24-05-2014
Durante años,
Europa representó un horizonte atrayente y sólido, el espacio del que se
esperaba que viniese un impulso de libertad y progreso que permitiera
superar tantos años de dictadura y de atraso social. Pero con el tiempo
esa Europa de esperanza se ha convertido en la fuente de muchos de
nuestros más graves problemas.
La mala negociación de adhesión
en la Comunidad Europea desmanteló nuestra agricultura en beneficio de
la de centroeuropa, nos desindustrializó y puso en manos de capitales
extranjeros nuestros mejores activos y canales de distribución. Sin que
apenas se discutiera sobre ello, pues quien hablaba de lo negativo que
podía suponer ese entrada en Europa era tachado enseguida de extremista o
de loco, se dio lugar a que nuestra economía se consolidara como un
espacio periférico y de cuasi colonización. Una dinámica que se
fortaleció cuando Europa se puso a la vanguardia mundial en la
aplicación de las políticas neoliberales y cuando su Estado de Bienestar
que habíamos tomado como ejemplo se fue debilitando, acrecentándose las
desigualdades y asimetrías entre personas y regiones.
Más
adelante los sucesivos tratados y sobre todo la integración en un euro
diseñado al servicio del capital financiero y de Alemania nos impusieron
corsés que nos condenaron a soportar sin defensas las tensiones
internas y los shock externos que inevitablemente iban a producirse.

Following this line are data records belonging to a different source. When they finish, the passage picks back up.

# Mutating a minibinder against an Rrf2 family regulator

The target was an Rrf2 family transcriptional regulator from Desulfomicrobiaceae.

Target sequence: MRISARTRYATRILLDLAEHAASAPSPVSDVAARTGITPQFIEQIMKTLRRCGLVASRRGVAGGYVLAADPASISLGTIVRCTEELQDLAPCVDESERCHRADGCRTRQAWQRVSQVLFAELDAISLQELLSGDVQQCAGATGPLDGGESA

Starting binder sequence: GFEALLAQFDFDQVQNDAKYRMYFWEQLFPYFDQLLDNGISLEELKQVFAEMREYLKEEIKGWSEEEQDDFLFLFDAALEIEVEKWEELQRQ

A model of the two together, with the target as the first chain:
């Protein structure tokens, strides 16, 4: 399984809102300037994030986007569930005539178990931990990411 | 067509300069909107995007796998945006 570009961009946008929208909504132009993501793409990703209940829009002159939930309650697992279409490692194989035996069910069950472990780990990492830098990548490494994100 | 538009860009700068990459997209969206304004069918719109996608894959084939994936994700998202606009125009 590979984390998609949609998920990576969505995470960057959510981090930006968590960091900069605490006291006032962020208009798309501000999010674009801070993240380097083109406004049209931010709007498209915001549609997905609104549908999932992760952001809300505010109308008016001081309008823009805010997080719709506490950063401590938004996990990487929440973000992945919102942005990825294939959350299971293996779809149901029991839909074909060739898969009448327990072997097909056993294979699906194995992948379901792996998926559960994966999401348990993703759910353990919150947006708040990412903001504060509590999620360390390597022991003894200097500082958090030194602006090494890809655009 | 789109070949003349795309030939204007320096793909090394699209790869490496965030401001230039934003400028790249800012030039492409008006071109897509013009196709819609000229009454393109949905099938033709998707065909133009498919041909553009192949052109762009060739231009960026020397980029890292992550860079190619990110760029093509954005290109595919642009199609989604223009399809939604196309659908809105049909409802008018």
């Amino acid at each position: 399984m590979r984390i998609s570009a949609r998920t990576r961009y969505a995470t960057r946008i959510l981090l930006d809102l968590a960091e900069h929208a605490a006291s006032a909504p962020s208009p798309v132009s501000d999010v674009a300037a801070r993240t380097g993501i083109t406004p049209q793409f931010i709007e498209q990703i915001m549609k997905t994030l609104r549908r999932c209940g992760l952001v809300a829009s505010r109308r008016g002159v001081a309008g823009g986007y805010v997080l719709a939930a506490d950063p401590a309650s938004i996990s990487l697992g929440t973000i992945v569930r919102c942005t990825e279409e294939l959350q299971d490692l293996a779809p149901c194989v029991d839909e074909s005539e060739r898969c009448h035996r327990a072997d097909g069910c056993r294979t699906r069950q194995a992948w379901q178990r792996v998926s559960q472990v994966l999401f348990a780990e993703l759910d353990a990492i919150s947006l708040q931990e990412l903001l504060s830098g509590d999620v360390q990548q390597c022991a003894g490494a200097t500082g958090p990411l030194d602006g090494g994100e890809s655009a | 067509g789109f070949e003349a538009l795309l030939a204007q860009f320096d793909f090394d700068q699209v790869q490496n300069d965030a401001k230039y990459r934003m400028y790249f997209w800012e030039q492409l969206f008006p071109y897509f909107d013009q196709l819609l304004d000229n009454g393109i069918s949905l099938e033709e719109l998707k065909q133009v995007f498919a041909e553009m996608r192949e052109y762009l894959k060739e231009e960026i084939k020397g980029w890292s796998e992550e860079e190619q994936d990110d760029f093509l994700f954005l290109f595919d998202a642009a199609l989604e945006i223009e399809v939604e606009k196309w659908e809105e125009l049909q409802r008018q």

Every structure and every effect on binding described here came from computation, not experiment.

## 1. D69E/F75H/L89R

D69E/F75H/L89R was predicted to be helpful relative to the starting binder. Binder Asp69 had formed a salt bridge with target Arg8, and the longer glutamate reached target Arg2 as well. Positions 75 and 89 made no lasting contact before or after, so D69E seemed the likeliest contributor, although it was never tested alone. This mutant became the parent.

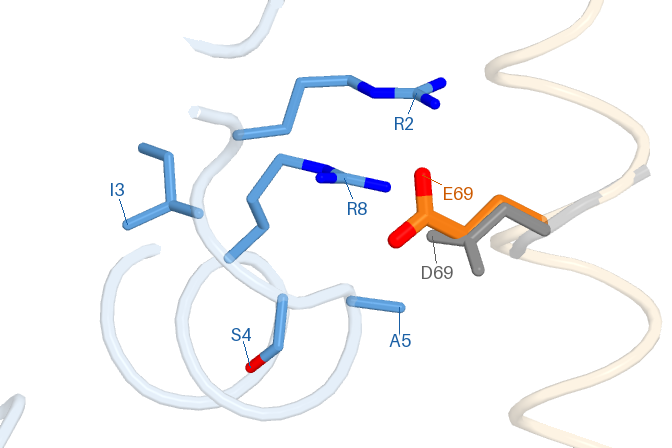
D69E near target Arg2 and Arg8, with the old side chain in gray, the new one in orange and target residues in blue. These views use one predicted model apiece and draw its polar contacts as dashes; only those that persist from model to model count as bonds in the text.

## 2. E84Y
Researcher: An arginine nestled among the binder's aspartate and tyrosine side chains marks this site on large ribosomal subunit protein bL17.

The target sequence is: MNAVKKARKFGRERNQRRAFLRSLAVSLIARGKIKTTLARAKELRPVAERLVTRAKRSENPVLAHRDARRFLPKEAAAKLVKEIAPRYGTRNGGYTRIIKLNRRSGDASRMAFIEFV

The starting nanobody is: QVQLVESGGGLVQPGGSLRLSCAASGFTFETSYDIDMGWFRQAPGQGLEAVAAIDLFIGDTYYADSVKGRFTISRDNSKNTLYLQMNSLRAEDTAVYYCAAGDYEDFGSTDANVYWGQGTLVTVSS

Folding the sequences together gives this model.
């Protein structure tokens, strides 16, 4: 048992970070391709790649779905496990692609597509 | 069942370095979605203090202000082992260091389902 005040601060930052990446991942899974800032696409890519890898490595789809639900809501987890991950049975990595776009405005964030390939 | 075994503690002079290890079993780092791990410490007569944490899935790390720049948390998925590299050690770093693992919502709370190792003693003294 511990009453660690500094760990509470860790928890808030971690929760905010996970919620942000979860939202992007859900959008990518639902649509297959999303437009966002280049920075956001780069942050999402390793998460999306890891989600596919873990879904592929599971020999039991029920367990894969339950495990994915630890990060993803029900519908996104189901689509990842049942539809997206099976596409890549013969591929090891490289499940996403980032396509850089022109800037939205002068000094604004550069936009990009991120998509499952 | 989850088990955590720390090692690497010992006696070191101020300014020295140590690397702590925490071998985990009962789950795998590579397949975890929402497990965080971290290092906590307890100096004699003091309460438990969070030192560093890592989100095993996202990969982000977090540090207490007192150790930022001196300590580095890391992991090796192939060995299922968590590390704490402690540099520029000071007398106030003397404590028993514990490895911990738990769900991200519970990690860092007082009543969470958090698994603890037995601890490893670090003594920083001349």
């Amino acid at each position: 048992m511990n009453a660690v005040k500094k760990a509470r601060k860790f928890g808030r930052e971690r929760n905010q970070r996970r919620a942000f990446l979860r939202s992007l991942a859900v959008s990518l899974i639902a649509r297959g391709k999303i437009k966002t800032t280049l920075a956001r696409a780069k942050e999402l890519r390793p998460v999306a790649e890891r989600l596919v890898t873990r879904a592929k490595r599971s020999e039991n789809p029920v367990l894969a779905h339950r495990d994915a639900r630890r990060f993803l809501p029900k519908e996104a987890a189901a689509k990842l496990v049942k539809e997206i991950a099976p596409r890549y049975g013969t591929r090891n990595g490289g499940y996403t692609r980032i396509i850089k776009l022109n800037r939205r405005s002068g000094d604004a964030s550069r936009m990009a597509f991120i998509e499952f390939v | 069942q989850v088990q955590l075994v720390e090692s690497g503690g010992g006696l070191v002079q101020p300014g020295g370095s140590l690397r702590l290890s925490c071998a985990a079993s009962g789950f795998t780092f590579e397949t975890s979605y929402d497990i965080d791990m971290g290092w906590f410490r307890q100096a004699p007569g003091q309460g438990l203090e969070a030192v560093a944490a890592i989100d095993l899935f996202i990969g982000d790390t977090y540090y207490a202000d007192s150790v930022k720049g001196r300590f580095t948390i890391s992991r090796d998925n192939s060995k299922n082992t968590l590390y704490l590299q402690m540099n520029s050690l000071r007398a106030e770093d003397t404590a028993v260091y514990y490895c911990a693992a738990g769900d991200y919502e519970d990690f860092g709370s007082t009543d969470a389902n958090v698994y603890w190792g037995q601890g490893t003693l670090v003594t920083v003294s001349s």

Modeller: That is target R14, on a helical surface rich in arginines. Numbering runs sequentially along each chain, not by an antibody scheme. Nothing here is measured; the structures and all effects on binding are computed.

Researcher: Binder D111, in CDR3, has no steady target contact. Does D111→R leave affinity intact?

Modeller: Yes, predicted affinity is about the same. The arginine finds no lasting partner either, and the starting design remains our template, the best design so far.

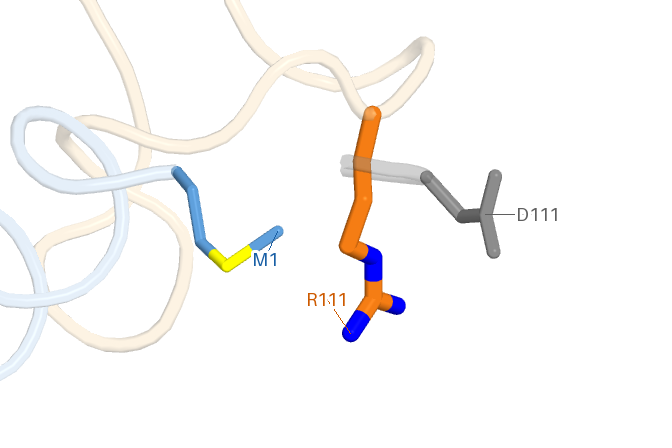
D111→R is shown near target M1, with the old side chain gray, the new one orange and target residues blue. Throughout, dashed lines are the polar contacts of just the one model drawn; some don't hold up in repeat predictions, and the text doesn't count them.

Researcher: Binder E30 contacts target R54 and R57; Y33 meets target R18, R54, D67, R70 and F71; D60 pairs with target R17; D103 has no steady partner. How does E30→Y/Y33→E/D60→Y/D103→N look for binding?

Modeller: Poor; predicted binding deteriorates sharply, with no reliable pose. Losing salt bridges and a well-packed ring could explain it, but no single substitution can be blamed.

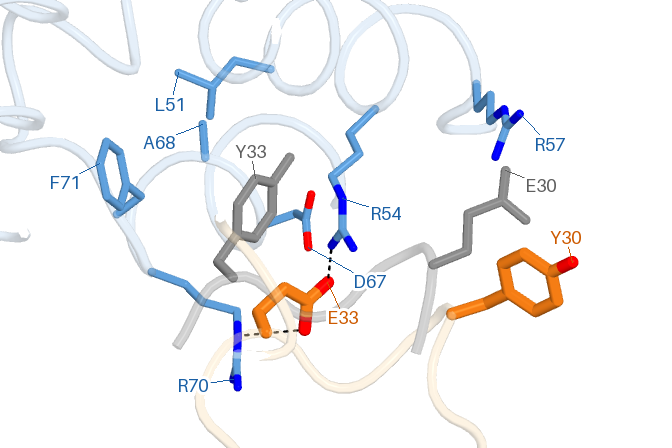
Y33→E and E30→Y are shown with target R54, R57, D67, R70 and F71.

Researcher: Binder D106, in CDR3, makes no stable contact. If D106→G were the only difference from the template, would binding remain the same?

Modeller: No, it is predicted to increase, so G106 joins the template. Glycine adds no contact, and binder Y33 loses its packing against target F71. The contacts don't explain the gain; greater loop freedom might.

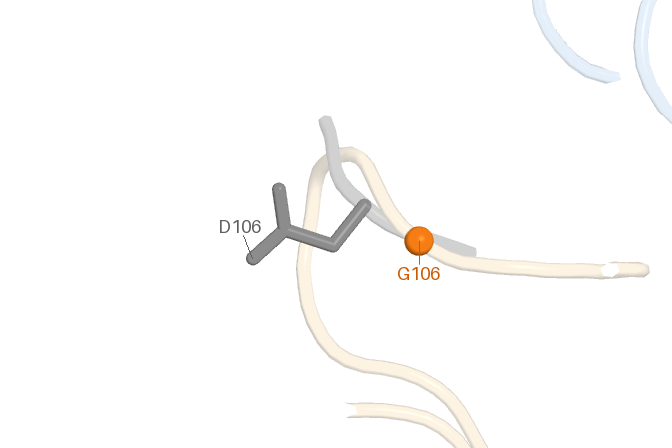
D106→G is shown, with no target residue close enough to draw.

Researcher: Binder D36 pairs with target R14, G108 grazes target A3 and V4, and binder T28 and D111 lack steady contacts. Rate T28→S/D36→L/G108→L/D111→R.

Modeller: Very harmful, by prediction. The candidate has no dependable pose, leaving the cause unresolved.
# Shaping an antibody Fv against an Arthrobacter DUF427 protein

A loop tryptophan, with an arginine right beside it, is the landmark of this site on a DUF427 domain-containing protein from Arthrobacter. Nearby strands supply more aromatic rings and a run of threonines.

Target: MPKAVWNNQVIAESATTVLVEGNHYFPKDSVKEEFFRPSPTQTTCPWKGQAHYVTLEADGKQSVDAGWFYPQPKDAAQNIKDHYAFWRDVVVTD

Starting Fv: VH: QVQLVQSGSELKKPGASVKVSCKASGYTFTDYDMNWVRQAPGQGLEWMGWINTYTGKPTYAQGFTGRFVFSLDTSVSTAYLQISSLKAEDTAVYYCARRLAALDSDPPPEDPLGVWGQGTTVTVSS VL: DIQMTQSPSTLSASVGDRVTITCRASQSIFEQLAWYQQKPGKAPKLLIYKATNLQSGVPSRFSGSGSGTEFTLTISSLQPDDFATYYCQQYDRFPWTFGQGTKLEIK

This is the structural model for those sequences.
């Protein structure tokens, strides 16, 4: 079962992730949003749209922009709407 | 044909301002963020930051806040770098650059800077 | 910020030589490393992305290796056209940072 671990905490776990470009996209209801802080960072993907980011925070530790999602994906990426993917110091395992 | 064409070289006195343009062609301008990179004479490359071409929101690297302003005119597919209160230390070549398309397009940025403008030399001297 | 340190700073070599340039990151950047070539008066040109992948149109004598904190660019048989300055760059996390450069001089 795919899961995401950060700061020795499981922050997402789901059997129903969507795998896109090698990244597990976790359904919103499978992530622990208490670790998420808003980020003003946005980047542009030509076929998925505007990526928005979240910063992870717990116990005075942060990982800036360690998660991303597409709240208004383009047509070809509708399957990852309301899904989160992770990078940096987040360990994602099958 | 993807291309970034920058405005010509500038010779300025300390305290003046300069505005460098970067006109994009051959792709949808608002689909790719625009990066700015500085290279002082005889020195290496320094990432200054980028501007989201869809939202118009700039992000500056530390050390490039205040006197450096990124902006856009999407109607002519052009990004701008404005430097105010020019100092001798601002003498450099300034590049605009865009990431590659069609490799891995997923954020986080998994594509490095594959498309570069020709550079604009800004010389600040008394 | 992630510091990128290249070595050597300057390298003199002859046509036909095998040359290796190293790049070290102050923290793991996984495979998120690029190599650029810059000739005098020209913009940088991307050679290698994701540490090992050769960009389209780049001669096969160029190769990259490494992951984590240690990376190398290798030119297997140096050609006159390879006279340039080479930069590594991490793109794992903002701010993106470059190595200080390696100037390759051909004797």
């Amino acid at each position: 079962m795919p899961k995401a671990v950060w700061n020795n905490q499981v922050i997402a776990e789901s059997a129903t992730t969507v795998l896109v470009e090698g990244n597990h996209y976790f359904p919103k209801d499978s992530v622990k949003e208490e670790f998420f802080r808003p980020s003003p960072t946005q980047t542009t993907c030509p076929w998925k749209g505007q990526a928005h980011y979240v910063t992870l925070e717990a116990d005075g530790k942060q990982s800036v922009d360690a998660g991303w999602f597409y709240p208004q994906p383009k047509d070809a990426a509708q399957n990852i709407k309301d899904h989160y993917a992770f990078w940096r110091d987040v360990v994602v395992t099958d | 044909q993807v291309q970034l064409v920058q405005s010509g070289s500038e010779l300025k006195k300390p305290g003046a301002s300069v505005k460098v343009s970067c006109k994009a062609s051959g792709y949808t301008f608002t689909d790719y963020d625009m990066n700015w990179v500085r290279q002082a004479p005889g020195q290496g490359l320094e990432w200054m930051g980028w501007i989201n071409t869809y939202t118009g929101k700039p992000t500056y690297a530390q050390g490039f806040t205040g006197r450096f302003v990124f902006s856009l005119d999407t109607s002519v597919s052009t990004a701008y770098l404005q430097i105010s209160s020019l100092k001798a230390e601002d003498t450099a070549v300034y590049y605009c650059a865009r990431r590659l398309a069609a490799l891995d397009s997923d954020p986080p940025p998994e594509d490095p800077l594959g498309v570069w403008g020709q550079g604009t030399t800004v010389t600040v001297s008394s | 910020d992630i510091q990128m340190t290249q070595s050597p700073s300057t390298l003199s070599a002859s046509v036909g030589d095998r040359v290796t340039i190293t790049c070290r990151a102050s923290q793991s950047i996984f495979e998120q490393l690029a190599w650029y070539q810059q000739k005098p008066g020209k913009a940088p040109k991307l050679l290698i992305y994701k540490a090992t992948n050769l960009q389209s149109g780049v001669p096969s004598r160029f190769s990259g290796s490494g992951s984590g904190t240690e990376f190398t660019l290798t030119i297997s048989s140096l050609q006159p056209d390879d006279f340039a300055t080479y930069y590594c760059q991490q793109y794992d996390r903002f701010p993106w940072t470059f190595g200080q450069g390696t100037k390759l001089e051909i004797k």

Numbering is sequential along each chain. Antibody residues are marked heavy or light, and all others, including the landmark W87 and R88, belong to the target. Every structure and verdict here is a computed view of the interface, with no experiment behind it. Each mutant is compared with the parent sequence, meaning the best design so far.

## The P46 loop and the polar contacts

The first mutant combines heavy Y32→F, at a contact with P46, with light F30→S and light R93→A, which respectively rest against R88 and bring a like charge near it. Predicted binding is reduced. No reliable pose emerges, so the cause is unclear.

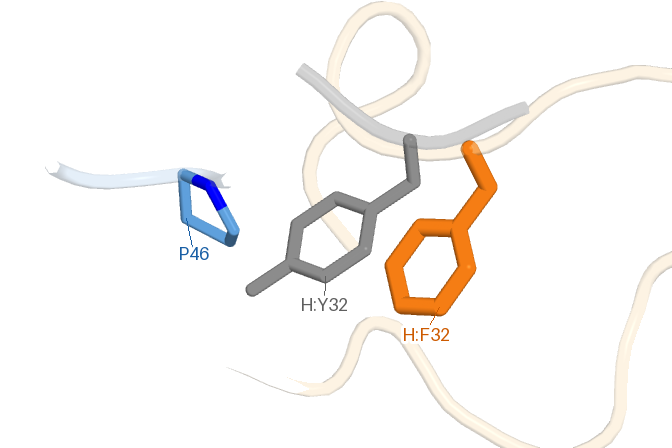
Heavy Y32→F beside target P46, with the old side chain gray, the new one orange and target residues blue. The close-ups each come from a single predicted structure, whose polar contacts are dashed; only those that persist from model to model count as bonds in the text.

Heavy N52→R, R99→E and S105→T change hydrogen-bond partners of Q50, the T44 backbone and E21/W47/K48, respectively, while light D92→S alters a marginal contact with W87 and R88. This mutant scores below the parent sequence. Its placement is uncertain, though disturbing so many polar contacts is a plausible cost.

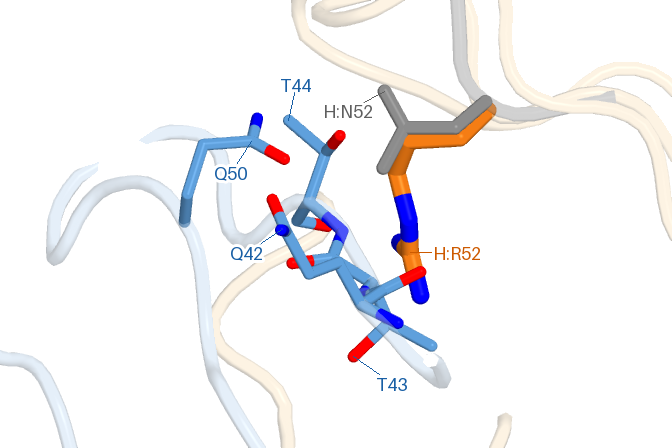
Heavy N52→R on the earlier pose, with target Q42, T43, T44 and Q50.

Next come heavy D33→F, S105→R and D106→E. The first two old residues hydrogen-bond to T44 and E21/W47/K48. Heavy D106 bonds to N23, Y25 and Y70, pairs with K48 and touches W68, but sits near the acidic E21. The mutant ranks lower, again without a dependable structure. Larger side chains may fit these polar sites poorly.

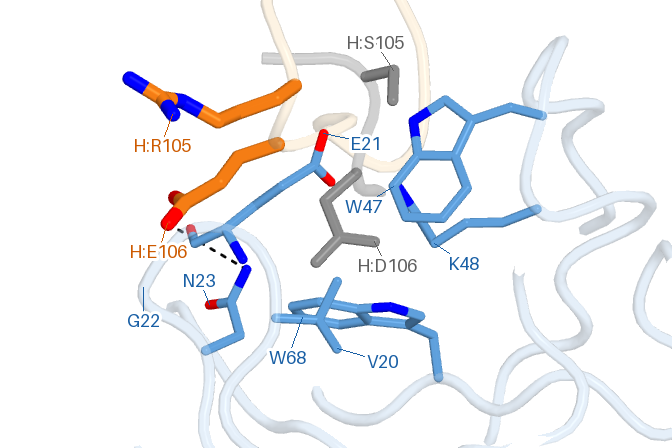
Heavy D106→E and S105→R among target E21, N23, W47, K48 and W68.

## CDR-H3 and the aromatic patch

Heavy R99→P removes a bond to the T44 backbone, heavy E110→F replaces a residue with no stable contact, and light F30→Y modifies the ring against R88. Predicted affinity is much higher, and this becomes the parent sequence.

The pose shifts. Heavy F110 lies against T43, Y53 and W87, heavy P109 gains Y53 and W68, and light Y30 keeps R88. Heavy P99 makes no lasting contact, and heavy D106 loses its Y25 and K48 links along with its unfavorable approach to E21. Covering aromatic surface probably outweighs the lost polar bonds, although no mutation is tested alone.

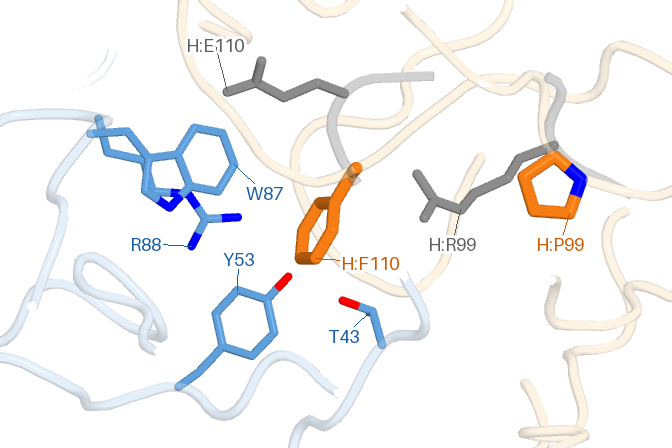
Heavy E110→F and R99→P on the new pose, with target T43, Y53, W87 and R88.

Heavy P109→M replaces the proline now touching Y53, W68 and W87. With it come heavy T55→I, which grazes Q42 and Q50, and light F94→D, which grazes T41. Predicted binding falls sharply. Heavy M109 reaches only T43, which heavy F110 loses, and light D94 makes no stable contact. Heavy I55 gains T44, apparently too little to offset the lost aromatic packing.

Poco a poco fueron creciendo los déficit. El externo como consecuencia
de nuestra pérdida de pulso productivo y de competitividad y el social
por la presión de las políticas deflacionistas impuestas por Europa en
beneficio de las rentas del capital. Y así, España solo pudo
consolidarse como tierra de conquista, como el destino privilegiado de
los capitales que el correlativo superávit alemán generaba y que aquí
llegaban en forma de préstamos multimillonarios que hacían ganar
fortunas a los bancos pero que más tarde nos helarían la sangre.
Las políticas de austeridad terminaron por cerrar el círculo: con la
excusa de los déficit que empezaba a generar la crisis impusieron nuevos
recortes que a la postre han provocado un mayor hundimiento de la
actividad que incluso eleva más todavía la deuda. Así han hecho que la
crisis de deuda privada se haya convertido en una de deuda pública que
hemos de pagar todos los ciudadanos aumentando la esclavitud de los
pueblos ante la banca.
Ahora contemplamos desnudos que la
Europa en la que depositamos nuestras esperanzas es la que desmantela la
democracia y la que empobrece a sus territorios, la que esclaviza a
naciones enteras y la que sin pudor se nos presenta como una mera
herramienta de los poderes multinacionales y bancarios más inmorales,
improductivos y empobrecedores del orbe.
España está atrapada
en una Europa que se ha traicionado a sí misma y que se ha convertido ya
sin disimulo en una auténtica dictadura y a mi juicio tenemos ante
nosotros solo cuatro posibles alternativas, dos conservadoras y otras
dos de progreso. Las desarrollo con más detalle en un libro que espero
esté pronto en la calle y las resumo muy rápidamente a continuación.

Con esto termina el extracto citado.